---- Material for this exercise
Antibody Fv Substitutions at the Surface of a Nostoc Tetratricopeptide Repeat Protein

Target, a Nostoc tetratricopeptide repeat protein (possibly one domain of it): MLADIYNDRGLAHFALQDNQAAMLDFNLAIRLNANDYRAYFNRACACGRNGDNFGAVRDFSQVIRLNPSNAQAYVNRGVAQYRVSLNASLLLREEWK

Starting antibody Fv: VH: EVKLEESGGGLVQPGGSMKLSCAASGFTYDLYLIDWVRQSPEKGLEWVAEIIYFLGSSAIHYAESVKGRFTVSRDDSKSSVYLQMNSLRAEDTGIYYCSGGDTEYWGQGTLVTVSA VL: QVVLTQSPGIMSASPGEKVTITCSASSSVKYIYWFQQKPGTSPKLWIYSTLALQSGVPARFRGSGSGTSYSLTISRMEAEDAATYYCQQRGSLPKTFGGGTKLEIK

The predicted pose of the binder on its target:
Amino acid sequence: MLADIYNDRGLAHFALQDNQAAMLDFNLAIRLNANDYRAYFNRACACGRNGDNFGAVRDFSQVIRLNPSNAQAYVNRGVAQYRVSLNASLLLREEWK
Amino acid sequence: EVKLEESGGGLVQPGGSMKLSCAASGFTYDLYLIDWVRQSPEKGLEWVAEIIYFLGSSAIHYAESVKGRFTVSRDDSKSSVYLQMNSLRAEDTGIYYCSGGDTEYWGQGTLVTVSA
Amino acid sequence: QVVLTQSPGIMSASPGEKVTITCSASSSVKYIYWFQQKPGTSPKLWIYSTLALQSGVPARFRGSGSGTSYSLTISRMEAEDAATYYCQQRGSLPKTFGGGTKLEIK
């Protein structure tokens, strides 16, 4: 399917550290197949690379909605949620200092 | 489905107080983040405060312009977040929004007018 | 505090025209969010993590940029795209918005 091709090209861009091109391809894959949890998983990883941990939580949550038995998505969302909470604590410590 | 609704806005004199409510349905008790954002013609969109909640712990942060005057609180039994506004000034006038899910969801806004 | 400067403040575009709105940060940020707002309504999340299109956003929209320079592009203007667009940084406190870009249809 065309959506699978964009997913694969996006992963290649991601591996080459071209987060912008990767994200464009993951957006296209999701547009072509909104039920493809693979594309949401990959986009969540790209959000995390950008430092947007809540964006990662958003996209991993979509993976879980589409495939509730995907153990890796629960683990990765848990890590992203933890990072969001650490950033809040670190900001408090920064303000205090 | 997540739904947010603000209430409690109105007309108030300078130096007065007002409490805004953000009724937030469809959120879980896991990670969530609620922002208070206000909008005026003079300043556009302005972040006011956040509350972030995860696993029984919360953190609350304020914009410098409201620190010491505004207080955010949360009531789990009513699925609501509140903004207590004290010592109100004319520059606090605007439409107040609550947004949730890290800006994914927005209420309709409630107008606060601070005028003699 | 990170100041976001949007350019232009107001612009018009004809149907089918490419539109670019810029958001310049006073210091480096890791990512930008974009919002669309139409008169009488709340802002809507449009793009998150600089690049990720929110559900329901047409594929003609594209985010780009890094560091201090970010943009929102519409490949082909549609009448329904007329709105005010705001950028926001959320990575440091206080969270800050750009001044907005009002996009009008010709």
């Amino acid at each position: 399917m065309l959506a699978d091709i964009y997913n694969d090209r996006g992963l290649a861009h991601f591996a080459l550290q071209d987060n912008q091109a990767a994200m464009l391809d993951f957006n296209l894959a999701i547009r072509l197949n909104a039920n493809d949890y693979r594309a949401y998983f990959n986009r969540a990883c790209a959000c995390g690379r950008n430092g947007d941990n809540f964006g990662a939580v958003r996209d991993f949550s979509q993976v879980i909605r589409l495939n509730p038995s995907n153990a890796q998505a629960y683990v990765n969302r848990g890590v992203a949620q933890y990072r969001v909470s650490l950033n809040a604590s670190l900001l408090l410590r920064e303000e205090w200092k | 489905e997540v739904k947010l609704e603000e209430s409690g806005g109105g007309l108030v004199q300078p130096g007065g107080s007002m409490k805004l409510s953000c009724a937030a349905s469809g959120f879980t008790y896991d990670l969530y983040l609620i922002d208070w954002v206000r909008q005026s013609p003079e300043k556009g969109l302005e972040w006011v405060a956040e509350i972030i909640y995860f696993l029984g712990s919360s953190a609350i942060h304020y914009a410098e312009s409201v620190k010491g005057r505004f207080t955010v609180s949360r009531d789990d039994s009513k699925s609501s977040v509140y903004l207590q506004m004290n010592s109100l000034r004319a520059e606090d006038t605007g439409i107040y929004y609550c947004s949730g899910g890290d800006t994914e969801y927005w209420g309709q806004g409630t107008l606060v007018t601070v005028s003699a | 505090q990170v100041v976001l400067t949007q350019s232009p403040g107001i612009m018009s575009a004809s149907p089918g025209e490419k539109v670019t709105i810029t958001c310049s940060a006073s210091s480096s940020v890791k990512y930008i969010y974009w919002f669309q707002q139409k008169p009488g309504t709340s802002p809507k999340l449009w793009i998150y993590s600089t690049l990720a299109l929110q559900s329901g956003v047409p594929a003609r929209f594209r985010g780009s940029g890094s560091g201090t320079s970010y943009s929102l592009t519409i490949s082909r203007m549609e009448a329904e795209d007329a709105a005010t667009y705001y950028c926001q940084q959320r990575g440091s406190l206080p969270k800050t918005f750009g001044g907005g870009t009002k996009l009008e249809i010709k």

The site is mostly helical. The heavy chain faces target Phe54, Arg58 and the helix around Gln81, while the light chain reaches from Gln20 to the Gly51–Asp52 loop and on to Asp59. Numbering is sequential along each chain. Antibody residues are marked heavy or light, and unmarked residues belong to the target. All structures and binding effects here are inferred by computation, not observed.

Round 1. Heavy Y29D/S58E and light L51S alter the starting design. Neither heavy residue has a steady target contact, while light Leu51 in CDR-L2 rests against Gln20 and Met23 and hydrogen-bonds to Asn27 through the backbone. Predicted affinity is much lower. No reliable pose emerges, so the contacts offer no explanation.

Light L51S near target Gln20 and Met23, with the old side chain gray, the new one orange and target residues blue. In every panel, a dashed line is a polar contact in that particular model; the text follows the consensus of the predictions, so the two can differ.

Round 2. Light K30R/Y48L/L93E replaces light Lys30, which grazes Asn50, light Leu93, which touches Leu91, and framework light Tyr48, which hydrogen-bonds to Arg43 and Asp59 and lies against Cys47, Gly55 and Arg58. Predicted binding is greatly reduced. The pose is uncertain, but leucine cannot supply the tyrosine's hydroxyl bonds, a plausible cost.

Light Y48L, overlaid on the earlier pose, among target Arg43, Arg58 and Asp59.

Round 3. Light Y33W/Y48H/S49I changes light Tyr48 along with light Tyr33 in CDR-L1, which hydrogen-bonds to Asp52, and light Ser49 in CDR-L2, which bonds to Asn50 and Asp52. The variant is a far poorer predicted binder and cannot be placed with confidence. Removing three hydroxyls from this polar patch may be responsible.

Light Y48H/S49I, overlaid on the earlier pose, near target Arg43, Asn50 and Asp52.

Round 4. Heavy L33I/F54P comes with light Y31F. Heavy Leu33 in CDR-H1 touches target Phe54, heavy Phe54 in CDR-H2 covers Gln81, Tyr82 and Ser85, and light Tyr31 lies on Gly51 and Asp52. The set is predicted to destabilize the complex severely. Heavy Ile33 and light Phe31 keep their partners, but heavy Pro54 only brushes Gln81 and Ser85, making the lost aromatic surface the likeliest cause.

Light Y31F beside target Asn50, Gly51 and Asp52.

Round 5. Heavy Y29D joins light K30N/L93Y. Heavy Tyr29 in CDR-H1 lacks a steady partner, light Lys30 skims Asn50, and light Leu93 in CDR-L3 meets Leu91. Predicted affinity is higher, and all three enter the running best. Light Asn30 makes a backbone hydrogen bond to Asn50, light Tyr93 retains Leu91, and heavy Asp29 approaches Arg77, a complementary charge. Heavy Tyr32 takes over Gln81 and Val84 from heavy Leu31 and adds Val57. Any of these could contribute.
--------
### Task
Return exactly the lines above from the line that has "Light Y48H/S49I, overlaid" through the line that has "Light Y31F beside", inclusive, and nothing else.

### Solution to this problem
Light Y48H/S49I, overlaid on the earlier pose, near target Arg43, Asn50 and Asp52.

Round 4. Heavy L33I/F54P comes with light Y31F. Heavy Leu33 in CDR-H1 touches target Phe54, heavy Phe54 in CDR-H2 covers Gln81, Tyr82 and Ser85, and light Tyr31 lies on Gly51 and Asp52. The set is predicted to destabilize the complex severely. Heavy Ile33 and light Phe31 keep their partners, but heavy Pro54 only brushes Gln81 and Ser85, making the lost aromatic surface the likeliest cause.

Light Y31F beside target Asn50, Gly51 and Asp52.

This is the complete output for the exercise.